• **Problem**: Read through the lines below for the string "among" and copy each one that has it.

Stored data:
>>

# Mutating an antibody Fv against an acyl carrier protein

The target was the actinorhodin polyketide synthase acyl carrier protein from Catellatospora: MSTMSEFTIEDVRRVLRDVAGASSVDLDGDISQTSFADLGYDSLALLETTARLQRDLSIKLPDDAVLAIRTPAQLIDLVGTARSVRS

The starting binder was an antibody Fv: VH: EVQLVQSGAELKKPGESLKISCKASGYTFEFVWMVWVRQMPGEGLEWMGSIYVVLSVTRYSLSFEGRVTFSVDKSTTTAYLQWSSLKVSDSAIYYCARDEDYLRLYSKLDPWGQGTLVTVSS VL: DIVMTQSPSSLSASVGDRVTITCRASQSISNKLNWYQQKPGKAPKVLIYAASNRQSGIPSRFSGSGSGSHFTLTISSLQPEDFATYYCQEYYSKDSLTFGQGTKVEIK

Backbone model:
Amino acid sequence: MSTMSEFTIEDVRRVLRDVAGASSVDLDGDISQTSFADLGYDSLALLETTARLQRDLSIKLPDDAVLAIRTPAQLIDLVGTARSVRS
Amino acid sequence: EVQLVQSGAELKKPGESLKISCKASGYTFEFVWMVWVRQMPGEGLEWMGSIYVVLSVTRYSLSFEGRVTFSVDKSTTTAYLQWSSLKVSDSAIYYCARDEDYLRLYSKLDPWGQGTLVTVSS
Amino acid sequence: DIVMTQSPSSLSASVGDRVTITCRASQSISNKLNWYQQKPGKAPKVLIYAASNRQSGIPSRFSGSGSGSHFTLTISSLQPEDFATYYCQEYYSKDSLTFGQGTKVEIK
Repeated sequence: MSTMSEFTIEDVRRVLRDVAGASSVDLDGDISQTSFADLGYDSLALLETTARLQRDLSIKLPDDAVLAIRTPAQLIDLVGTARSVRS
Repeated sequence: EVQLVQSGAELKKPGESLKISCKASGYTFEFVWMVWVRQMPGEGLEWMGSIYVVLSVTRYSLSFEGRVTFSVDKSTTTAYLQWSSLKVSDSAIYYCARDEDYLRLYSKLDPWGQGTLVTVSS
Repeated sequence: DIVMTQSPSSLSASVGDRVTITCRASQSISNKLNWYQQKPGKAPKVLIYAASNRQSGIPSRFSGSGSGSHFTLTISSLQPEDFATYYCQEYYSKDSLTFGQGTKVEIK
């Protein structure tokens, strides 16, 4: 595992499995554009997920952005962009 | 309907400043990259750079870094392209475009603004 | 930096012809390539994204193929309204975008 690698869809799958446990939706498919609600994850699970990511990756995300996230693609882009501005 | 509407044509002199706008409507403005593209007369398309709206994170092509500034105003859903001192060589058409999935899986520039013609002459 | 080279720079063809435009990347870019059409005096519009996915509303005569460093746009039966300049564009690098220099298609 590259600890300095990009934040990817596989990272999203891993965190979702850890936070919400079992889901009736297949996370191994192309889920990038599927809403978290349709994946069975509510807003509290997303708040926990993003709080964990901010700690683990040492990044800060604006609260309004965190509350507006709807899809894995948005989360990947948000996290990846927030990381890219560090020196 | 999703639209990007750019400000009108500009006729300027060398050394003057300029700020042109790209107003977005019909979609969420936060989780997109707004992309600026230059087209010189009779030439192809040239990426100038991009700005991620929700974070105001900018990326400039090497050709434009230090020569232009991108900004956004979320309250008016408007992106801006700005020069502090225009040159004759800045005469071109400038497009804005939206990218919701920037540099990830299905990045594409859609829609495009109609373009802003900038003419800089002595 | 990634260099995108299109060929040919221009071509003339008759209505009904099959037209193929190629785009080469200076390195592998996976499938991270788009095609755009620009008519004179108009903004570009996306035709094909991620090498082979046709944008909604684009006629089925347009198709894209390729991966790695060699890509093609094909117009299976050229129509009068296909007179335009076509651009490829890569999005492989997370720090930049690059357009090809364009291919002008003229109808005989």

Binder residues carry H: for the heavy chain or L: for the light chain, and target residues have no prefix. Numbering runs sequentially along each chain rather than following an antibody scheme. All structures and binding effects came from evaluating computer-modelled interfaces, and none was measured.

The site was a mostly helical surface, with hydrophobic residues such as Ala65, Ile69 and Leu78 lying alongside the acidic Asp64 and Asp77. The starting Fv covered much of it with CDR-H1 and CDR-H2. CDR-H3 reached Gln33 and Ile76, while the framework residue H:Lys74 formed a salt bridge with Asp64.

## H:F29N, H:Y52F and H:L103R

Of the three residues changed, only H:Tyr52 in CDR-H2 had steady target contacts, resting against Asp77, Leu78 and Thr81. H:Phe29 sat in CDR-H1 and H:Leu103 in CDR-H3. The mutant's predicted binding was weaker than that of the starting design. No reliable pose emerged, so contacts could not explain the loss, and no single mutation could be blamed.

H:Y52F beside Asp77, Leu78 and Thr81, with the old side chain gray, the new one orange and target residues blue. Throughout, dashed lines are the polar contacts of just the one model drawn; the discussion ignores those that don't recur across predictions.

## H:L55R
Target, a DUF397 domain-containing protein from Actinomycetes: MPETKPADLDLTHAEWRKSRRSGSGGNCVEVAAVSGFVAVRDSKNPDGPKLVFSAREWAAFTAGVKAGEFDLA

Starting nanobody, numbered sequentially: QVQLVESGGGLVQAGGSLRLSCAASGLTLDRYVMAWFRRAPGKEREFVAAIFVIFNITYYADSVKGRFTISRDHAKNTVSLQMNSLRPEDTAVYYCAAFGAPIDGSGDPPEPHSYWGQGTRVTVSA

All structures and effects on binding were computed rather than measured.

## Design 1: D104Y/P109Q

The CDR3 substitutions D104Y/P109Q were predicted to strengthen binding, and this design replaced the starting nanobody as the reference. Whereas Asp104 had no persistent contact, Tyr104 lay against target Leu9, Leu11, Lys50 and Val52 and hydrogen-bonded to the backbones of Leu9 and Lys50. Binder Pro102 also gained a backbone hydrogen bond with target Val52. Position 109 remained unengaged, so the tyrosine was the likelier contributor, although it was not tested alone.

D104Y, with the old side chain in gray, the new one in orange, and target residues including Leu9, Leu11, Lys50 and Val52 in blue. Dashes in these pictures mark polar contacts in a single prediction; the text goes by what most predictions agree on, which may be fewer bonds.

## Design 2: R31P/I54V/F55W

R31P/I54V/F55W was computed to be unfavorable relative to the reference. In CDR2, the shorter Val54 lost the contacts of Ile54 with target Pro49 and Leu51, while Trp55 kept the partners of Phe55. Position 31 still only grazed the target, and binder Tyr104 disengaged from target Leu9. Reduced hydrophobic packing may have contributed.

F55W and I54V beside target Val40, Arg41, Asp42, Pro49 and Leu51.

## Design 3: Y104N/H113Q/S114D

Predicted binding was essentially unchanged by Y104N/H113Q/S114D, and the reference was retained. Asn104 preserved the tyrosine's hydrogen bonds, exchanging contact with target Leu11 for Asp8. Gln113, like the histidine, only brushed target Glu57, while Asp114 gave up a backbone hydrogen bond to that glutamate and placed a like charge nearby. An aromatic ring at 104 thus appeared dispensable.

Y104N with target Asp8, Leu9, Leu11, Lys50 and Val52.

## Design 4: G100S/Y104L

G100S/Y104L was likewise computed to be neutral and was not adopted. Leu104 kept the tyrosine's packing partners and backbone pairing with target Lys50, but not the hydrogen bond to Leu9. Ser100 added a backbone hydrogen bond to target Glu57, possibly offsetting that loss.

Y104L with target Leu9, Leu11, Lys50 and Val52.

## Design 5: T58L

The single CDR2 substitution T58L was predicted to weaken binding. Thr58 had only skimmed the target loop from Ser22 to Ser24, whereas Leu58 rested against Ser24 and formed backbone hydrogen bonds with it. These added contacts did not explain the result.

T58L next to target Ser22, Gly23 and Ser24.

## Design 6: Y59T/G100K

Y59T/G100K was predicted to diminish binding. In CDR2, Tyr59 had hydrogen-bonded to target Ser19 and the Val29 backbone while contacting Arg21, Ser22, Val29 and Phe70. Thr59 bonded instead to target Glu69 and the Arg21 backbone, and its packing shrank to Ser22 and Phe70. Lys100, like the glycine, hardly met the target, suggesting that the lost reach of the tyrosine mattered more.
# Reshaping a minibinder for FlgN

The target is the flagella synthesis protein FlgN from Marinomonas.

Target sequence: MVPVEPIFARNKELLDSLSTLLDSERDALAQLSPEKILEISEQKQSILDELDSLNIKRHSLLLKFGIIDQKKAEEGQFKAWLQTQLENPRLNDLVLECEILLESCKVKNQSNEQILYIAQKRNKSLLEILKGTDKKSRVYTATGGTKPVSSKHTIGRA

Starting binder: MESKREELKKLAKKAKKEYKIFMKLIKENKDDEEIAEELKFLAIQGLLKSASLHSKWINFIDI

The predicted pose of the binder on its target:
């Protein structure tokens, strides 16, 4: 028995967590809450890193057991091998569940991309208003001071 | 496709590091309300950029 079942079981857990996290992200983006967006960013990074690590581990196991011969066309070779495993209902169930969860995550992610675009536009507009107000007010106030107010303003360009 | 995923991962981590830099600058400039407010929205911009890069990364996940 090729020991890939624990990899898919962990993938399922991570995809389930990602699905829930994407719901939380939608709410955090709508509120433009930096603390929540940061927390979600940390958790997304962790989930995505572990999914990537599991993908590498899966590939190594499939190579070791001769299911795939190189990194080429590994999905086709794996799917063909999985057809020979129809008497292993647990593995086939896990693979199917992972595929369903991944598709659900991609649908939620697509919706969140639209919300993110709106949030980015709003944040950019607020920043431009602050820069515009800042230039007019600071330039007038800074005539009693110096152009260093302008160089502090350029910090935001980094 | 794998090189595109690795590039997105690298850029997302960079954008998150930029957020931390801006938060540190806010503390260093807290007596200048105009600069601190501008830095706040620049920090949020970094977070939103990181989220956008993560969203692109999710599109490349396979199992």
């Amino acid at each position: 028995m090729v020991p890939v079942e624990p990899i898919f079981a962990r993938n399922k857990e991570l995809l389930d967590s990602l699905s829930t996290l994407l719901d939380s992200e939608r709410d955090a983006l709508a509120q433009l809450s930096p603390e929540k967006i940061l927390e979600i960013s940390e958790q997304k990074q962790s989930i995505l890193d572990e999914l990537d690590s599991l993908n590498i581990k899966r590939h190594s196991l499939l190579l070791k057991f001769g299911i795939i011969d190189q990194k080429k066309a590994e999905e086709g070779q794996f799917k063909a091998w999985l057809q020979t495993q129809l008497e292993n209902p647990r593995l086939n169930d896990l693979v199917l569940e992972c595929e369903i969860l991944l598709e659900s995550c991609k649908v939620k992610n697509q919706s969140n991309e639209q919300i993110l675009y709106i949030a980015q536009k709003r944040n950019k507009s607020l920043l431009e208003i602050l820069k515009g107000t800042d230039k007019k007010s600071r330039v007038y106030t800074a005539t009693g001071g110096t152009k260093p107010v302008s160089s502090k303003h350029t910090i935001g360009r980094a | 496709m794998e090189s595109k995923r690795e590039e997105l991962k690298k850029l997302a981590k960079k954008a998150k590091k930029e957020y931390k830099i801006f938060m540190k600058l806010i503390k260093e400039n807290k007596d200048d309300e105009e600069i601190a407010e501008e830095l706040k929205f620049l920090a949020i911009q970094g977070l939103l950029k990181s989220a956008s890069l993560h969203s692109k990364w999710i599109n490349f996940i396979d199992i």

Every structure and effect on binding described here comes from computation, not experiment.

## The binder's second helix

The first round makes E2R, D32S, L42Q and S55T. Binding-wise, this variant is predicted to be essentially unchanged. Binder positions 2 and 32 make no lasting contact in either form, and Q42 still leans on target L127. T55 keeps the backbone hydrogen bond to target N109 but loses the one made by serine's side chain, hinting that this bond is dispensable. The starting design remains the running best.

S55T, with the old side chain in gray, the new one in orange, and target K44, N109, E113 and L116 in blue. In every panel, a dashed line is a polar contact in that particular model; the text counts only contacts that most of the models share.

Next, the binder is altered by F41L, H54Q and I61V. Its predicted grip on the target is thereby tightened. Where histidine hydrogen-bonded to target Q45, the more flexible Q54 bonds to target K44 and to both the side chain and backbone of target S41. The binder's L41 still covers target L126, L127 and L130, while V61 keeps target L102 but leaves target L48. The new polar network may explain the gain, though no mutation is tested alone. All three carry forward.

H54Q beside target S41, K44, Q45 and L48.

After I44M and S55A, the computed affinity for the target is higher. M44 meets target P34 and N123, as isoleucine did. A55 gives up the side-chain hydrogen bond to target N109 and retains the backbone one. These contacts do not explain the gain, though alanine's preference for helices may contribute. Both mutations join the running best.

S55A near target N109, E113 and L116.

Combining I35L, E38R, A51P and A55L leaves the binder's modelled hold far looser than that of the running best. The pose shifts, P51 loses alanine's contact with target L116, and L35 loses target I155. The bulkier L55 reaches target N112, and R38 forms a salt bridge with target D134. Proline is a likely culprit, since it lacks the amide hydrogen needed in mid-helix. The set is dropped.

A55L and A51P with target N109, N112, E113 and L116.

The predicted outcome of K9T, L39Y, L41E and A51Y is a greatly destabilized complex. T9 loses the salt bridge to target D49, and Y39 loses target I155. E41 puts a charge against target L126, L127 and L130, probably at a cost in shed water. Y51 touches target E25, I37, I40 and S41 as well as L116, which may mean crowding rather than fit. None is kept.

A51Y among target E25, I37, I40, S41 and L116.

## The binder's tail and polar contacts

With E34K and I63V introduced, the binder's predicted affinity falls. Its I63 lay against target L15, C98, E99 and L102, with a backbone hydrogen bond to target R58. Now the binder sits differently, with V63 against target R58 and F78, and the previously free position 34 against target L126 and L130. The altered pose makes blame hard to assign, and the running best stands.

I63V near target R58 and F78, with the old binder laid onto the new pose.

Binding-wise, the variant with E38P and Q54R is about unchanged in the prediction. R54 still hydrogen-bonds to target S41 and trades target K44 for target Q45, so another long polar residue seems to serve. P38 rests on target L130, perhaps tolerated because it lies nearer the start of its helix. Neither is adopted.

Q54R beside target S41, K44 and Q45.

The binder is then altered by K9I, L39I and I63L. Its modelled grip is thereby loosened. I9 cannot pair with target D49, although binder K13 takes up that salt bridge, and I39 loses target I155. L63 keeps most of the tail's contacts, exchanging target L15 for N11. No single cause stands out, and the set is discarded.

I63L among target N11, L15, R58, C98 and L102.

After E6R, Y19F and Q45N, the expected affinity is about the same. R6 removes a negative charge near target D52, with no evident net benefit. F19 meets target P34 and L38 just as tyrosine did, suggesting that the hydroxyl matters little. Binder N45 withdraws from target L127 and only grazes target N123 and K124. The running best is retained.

<<

• **Response area**:
A51Y among target E25, I37, I40, S41 and L116.
I63L among target N11, L15, R58, C98 and L102.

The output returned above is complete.